- _DATA EXTRACT_:
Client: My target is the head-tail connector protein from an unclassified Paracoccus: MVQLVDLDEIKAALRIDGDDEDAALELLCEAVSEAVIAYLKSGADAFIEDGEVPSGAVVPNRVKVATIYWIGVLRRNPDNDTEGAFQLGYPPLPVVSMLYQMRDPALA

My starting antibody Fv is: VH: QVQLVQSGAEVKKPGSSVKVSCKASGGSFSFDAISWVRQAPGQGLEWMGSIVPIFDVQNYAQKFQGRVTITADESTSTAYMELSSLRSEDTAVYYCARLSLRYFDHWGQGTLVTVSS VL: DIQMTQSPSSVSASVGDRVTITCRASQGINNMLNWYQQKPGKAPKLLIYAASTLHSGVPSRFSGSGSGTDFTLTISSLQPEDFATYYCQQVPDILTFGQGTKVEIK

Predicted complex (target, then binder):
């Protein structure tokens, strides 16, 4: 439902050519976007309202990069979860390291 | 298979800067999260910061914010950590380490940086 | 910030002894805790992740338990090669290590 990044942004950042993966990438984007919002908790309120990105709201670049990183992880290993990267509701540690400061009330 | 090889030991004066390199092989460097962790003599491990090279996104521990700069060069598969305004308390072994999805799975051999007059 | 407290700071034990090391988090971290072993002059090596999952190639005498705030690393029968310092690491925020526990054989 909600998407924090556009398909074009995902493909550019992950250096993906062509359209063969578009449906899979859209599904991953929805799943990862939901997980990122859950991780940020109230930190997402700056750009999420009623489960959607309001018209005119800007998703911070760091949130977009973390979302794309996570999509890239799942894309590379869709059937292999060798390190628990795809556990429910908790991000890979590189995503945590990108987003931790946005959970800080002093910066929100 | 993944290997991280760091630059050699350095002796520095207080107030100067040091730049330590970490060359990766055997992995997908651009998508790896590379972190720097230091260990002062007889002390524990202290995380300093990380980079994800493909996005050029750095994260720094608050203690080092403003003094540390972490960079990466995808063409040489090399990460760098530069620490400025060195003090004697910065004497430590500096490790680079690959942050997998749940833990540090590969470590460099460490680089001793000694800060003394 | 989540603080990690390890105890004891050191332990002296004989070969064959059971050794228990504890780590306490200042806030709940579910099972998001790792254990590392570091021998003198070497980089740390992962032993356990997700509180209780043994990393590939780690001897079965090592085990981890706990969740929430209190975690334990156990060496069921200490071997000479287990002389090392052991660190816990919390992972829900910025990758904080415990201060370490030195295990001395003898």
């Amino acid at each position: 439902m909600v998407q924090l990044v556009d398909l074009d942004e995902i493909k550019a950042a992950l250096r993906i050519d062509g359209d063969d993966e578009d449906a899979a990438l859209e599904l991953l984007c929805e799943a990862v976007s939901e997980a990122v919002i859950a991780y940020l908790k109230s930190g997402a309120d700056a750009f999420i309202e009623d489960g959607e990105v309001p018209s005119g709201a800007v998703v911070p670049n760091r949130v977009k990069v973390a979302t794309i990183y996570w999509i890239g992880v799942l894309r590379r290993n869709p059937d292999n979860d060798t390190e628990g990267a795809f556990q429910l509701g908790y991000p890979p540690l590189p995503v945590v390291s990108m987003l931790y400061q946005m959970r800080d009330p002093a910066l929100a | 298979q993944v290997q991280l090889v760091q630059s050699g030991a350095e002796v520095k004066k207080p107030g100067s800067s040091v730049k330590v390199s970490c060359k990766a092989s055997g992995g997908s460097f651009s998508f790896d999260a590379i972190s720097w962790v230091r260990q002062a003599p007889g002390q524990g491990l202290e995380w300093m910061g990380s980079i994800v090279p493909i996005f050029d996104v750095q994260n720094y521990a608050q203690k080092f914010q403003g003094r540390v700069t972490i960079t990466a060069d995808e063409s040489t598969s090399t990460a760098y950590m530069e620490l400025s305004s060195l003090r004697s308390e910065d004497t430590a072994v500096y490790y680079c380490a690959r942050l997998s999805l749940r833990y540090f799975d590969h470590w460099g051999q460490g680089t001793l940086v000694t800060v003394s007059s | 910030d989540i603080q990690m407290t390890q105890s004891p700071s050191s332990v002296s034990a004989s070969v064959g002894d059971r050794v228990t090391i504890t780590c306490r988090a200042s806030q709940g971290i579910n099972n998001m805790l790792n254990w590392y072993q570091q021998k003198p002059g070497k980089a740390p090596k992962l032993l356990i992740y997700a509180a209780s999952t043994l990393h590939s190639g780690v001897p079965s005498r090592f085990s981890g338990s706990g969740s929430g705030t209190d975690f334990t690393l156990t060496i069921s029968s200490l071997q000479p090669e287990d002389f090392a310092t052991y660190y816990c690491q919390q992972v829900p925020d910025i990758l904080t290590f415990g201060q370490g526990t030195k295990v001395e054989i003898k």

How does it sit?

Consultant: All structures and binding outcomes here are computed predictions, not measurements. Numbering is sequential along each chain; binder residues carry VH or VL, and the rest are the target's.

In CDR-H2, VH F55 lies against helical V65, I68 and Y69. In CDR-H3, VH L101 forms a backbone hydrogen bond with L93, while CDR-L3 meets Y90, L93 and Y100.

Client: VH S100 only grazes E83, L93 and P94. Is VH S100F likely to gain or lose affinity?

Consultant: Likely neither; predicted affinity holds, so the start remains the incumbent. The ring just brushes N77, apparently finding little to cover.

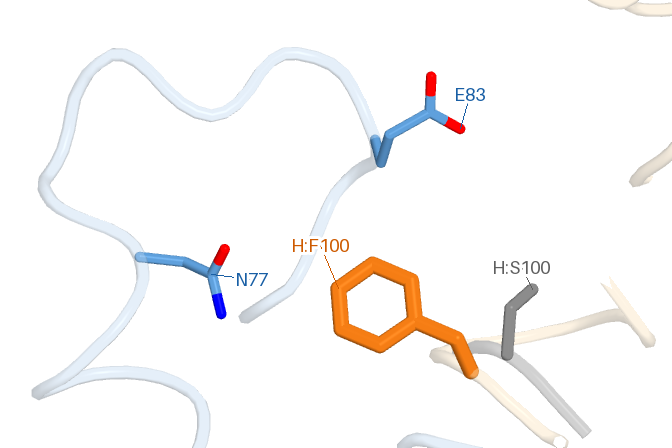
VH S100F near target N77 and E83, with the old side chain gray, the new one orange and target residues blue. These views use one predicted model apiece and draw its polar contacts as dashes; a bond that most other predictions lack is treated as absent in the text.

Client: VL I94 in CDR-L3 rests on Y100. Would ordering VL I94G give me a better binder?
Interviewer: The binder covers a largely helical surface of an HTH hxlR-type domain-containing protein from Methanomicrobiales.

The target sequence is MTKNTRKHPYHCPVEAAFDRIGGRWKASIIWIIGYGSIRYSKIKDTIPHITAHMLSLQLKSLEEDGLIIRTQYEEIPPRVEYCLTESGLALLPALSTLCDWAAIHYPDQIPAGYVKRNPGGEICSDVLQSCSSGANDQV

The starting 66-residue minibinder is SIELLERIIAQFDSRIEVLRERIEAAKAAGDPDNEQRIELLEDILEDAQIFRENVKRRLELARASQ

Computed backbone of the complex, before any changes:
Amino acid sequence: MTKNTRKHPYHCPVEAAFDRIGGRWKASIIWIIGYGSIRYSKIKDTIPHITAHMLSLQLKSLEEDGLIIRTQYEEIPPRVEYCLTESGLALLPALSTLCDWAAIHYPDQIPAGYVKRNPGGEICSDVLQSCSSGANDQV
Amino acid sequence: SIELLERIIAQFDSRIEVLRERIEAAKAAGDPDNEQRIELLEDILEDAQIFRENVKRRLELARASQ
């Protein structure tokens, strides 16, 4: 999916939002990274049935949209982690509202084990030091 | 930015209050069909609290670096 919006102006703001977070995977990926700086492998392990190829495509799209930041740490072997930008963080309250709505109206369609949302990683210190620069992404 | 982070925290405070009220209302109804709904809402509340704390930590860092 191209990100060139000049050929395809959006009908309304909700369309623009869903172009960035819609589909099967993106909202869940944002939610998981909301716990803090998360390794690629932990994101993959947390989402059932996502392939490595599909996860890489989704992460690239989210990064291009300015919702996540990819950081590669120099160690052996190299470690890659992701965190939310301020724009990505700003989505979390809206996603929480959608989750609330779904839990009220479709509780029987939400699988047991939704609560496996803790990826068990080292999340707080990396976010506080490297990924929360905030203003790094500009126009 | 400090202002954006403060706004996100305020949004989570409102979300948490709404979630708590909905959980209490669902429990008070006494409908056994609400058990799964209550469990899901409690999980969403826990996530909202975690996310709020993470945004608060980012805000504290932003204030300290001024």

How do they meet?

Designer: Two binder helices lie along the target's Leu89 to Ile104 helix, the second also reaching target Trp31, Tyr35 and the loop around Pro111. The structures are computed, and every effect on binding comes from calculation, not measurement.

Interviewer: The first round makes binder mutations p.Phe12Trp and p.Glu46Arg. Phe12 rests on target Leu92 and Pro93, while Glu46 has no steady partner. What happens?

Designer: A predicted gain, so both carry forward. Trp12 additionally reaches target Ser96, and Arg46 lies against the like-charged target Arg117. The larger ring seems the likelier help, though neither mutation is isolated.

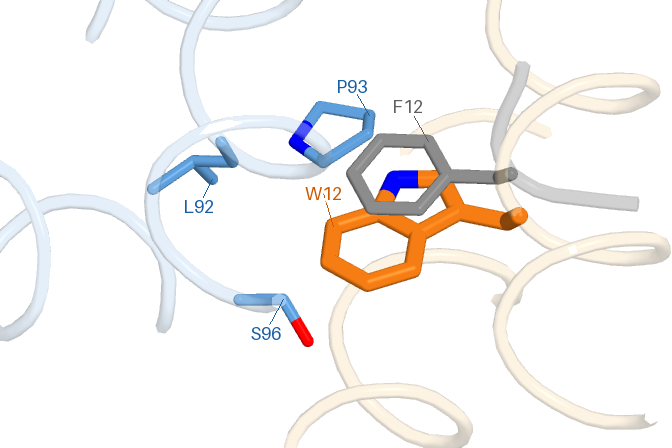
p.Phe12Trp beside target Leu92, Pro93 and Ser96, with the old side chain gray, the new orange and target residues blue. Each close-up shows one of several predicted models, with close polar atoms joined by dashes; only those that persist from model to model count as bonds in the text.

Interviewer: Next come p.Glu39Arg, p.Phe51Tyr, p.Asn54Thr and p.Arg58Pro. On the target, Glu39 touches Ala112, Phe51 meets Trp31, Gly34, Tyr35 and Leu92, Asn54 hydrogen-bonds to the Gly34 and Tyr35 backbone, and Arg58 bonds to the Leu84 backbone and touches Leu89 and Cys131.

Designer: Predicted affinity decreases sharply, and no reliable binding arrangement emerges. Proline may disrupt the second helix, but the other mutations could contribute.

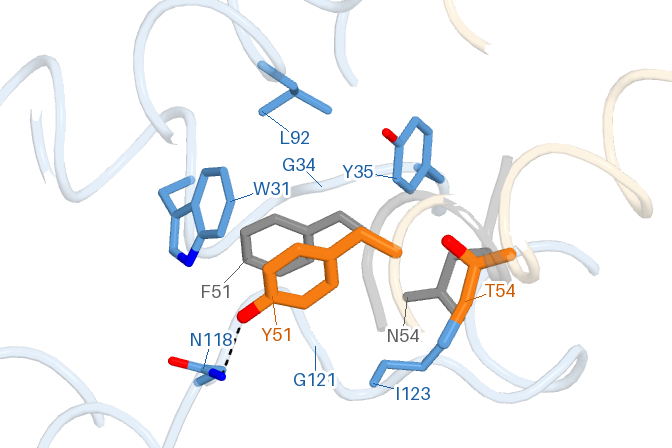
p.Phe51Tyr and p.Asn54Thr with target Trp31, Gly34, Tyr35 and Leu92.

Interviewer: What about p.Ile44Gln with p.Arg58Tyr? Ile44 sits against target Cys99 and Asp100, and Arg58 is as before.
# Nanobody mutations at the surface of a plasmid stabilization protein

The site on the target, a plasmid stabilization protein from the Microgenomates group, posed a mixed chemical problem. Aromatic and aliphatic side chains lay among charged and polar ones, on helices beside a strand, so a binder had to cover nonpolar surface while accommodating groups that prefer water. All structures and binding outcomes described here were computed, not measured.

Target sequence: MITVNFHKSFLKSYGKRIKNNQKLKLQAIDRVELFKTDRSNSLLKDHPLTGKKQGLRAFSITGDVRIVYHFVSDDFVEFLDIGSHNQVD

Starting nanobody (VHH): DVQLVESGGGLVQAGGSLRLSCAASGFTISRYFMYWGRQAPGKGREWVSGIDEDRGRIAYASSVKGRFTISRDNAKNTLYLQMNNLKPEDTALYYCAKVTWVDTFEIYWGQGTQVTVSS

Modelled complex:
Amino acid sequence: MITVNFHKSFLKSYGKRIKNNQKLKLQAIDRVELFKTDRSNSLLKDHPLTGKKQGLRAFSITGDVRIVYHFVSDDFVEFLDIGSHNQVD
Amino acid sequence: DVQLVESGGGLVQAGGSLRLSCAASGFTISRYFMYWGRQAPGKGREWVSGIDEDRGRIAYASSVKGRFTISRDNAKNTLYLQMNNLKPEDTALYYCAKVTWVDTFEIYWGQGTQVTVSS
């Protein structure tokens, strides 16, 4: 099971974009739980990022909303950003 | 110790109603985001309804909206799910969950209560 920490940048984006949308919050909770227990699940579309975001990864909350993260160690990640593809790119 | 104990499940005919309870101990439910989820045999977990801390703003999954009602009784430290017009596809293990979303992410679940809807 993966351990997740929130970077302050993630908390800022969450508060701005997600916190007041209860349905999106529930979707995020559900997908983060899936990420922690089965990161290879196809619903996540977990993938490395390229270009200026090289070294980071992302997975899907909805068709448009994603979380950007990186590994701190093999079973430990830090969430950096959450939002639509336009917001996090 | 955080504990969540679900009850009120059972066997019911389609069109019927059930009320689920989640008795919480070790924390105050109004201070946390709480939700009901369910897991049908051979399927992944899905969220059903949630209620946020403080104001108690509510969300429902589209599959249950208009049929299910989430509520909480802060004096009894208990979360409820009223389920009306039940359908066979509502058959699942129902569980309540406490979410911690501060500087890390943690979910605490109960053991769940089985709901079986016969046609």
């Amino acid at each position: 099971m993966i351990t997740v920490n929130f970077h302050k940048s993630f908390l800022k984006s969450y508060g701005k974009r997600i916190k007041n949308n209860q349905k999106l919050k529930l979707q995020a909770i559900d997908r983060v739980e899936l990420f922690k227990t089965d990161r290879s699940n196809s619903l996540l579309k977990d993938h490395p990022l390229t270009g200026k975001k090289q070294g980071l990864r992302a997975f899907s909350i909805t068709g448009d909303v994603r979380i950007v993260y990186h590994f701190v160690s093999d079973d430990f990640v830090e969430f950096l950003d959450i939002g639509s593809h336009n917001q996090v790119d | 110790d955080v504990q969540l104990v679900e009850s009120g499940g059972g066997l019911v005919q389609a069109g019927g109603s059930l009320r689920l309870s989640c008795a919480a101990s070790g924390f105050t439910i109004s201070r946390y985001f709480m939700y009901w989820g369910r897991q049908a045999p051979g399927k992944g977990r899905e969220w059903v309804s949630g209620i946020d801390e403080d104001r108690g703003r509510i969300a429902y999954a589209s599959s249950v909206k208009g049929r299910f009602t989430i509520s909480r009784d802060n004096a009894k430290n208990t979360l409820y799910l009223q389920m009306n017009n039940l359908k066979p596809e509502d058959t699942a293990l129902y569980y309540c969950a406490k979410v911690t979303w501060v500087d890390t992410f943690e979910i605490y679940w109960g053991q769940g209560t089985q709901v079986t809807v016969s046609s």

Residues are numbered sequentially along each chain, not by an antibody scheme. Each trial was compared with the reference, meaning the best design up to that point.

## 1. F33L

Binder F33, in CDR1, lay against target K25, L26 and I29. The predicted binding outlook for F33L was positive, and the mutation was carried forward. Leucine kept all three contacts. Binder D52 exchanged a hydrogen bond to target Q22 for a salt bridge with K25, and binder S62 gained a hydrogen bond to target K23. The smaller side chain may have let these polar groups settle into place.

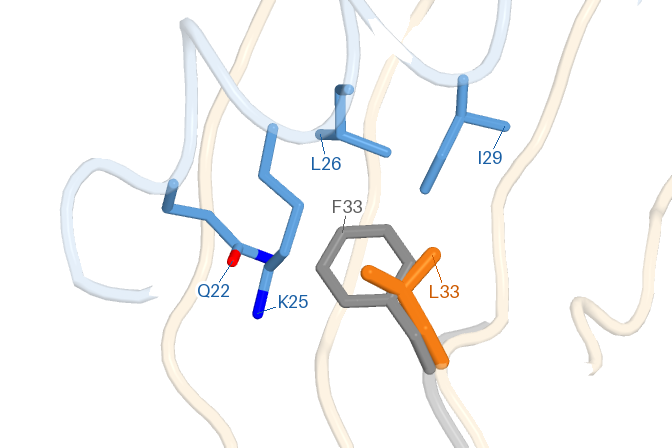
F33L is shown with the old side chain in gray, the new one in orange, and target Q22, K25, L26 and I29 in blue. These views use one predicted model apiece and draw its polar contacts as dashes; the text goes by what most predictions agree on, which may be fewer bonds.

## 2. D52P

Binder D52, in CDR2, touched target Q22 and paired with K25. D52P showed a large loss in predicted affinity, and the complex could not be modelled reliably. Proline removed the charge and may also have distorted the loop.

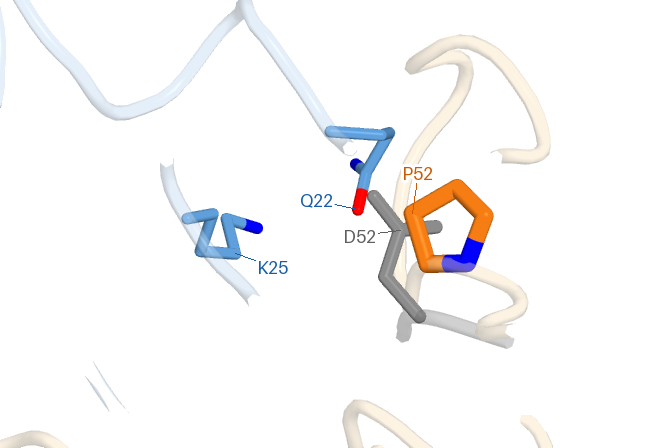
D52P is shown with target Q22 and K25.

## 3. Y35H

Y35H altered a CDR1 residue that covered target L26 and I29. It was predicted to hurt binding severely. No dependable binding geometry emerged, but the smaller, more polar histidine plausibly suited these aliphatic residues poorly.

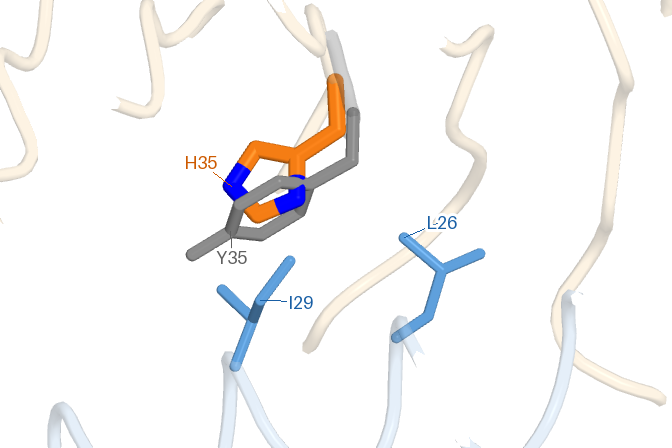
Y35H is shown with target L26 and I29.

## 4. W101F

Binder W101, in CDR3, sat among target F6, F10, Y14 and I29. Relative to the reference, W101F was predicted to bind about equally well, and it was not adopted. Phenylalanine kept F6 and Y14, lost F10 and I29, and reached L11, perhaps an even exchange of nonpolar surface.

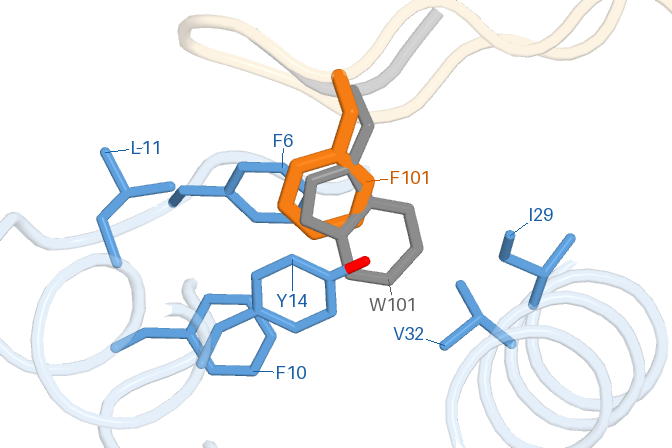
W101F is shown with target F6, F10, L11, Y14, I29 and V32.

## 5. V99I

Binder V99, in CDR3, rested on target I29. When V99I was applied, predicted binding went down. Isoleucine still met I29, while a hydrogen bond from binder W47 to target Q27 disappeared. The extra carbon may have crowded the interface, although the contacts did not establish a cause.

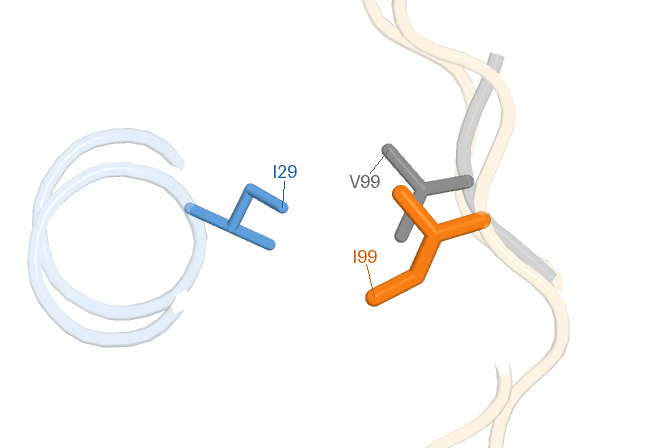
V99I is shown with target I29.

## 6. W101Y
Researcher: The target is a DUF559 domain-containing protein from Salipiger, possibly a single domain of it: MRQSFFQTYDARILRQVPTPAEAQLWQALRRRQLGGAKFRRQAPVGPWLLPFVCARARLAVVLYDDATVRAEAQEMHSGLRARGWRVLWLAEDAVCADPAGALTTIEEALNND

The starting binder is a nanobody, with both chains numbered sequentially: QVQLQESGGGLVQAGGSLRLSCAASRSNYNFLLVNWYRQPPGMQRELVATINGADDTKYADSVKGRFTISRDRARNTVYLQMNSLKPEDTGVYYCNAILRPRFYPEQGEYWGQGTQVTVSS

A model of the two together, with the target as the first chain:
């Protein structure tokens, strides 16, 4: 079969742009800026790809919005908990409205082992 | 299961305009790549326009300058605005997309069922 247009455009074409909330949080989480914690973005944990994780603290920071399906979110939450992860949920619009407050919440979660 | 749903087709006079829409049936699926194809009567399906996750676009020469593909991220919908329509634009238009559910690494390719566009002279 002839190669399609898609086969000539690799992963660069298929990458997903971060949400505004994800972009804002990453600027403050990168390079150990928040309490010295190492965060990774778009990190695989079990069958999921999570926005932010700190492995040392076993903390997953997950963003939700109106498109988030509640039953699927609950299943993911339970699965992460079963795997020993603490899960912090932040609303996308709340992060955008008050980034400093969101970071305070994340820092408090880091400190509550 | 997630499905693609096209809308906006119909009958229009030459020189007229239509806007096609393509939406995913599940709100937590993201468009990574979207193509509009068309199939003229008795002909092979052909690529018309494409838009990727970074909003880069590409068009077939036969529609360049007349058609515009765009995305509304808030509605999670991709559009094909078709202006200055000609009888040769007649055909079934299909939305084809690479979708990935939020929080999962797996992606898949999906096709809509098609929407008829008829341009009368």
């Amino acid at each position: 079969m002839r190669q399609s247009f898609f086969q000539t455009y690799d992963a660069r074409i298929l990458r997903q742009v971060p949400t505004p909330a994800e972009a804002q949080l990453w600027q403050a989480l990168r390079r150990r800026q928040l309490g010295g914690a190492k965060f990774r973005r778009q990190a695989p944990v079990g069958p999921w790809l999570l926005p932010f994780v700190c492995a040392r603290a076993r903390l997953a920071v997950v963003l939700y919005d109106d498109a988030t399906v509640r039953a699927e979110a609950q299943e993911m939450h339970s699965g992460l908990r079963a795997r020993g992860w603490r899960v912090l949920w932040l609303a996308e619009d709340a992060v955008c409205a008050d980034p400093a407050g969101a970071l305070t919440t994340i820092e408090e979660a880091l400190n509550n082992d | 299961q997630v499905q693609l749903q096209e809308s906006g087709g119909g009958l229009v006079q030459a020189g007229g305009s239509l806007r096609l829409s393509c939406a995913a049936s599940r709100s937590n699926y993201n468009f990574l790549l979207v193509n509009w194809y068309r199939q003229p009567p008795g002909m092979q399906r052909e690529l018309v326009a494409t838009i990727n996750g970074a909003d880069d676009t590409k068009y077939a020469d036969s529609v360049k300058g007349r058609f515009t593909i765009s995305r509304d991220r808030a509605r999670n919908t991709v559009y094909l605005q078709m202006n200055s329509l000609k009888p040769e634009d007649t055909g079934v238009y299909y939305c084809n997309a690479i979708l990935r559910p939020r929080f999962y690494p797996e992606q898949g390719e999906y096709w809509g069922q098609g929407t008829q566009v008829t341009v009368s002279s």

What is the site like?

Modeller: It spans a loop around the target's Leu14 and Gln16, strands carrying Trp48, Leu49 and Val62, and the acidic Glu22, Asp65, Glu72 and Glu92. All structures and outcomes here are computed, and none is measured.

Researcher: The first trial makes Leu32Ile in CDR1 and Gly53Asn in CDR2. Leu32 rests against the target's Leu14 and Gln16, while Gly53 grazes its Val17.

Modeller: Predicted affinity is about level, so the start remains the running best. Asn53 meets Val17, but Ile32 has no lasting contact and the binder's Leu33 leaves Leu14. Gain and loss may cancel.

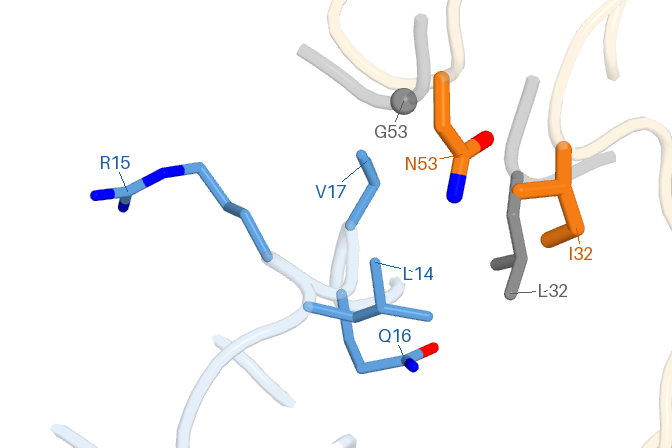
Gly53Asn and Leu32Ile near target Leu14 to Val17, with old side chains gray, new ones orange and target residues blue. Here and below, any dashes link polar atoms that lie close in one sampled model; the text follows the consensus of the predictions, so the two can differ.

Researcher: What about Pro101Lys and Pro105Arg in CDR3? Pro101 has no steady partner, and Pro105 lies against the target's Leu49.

- _WORK INSTRUCTION_:
Within the listing above, the range opens at the line with "The starting binder" and closes at the line with "A model of the". Reproduce exactly the lines of that range, including both ends.

- _EXERCISE ANSWER_:
The starting binder is a nanobody, with both chains numbered sequentially: QVQLQESGGGLVQAGGSLRLSCAASRSNYNFLLVNWYRQPPGMQRELVATINGADDTKYADSVKGRFTISRDRARNTVYLQMNSLKPEDTGVYYCNAILRPRFYPEQGEYWGQGTQVTVSS

A model of the two together, with the target as the first chain:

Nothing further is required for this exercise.